Keep each line of the material that includes "site", and leave out the rest.

=== Begin Enclosure ===

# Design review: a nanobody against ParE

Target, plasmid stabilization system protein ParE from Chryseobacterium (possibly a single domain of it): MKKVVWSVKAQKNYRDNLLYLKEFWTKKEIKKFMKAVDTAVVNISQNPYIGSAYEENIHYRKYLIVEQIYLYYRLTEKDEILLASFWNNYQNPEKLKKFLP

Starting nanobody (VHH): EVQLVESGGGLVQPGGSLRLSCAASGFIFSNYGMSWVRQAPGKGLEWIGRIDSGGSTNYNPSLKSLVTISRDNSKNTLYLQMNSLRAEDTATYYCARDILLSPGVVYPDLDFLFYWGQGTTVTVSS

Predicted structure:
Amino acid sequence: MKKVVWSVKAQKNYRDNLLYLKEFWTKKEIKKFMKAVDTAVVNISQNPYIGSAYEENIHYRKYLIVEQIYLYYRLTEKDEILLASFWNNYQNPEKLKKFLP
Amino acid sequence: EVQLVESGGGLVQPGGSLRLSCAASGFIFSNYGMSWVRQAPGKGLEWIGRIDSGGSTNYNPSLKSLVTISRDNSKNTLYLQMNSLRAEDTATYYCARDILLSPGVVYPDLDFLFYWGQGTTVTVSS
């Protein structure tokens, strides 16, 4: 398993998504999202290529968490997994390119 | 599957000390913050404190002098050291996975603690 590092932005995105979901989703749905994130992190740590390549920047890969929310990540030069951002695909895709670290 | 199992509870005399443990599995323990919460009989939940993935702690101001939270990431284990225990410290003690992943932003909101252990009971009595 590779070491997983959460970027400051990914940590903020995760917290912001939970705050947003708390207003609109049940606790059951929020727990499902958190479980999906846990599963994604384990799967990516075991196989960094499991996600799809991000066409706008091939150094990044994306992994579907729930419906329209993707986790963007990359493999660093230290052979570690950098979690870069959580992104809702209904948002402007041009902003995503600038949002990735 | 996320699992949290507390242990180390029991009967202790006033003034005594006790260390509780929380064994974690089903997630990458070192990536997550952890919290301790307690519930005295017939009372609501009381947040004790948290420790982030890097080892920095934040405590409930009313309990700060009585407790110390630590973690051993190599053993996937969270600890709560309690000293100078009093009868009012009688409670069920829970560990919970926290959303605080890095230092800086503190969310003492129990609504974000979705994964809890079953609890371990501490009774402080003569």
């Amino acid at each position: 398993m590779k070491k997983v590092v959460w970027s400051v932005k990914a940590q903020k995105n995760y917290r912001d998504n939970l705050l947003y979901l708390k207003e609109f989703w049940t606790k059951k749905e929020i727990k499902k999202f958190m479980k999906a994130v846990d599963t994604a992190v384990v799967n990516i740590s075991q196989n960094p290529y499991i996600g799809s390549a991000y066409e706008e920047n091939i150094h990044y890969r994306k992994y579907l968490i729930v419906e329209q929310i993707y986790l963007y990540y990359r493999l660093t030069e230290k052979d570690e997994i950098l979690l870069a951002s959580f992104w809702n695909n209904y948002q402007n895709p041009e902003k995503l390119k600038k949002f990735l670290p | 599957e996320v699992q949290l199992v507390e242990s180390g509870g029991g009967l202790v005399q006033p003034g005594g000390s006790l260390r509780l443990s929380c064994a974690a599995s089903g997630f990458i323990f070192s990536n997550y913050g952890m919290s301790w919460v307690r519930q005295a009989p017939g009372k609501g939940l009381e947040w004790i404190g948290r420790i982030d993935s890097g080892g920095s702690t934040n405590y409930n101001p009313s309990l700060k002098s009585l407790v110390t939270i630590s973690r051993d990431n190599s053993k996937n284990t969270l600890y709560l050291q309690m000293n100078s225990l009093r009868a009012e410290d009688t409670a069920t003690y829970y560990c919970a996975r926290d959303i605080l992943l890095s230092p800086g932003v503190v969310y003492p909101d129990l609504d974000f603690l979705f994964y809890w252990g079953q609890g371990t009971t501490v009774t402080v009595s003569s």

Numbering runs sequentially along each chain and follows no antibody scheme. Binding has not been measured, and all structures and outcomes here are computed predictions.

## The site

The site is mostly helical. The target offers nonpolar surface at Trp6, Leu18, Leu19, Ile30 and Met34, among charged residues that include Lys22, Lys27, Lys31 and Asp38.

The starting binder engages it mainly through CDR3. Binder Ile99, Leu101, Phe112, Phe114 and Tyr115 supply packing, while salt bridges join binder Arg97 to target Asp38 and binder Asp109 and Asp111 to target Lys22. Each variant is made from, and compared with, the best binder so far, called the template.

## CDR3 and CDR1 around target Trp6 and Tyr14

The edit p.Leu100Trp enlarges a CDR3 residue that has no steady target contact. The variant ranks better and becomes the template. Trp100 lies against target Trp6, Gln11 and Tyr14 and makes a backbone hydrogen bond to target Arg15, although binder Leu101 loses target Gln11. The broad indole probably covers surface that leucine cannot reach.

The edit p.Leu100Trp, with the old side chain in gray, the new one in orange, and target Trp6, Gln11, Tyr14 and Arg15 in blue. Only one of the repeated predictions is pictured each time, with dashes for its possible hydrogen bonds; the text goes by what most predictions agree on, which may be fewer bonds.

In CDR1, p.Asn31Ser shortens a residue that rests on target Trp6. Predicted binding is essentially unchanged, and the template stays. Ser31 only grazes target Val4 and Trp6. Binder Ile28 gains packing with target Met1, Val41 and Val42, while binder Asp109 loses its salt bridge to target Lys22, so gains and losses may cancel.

=== End Enclosure ===

**SOLUTION FOR THIS PROBLEM:**
## The site
The site is mostly helical. The target offers nonpolar surface at Trp6, Leu18, Leu19, Ile30 and Met34, among charged residues that include Lys22, Lys27, Lys31 and Asp38.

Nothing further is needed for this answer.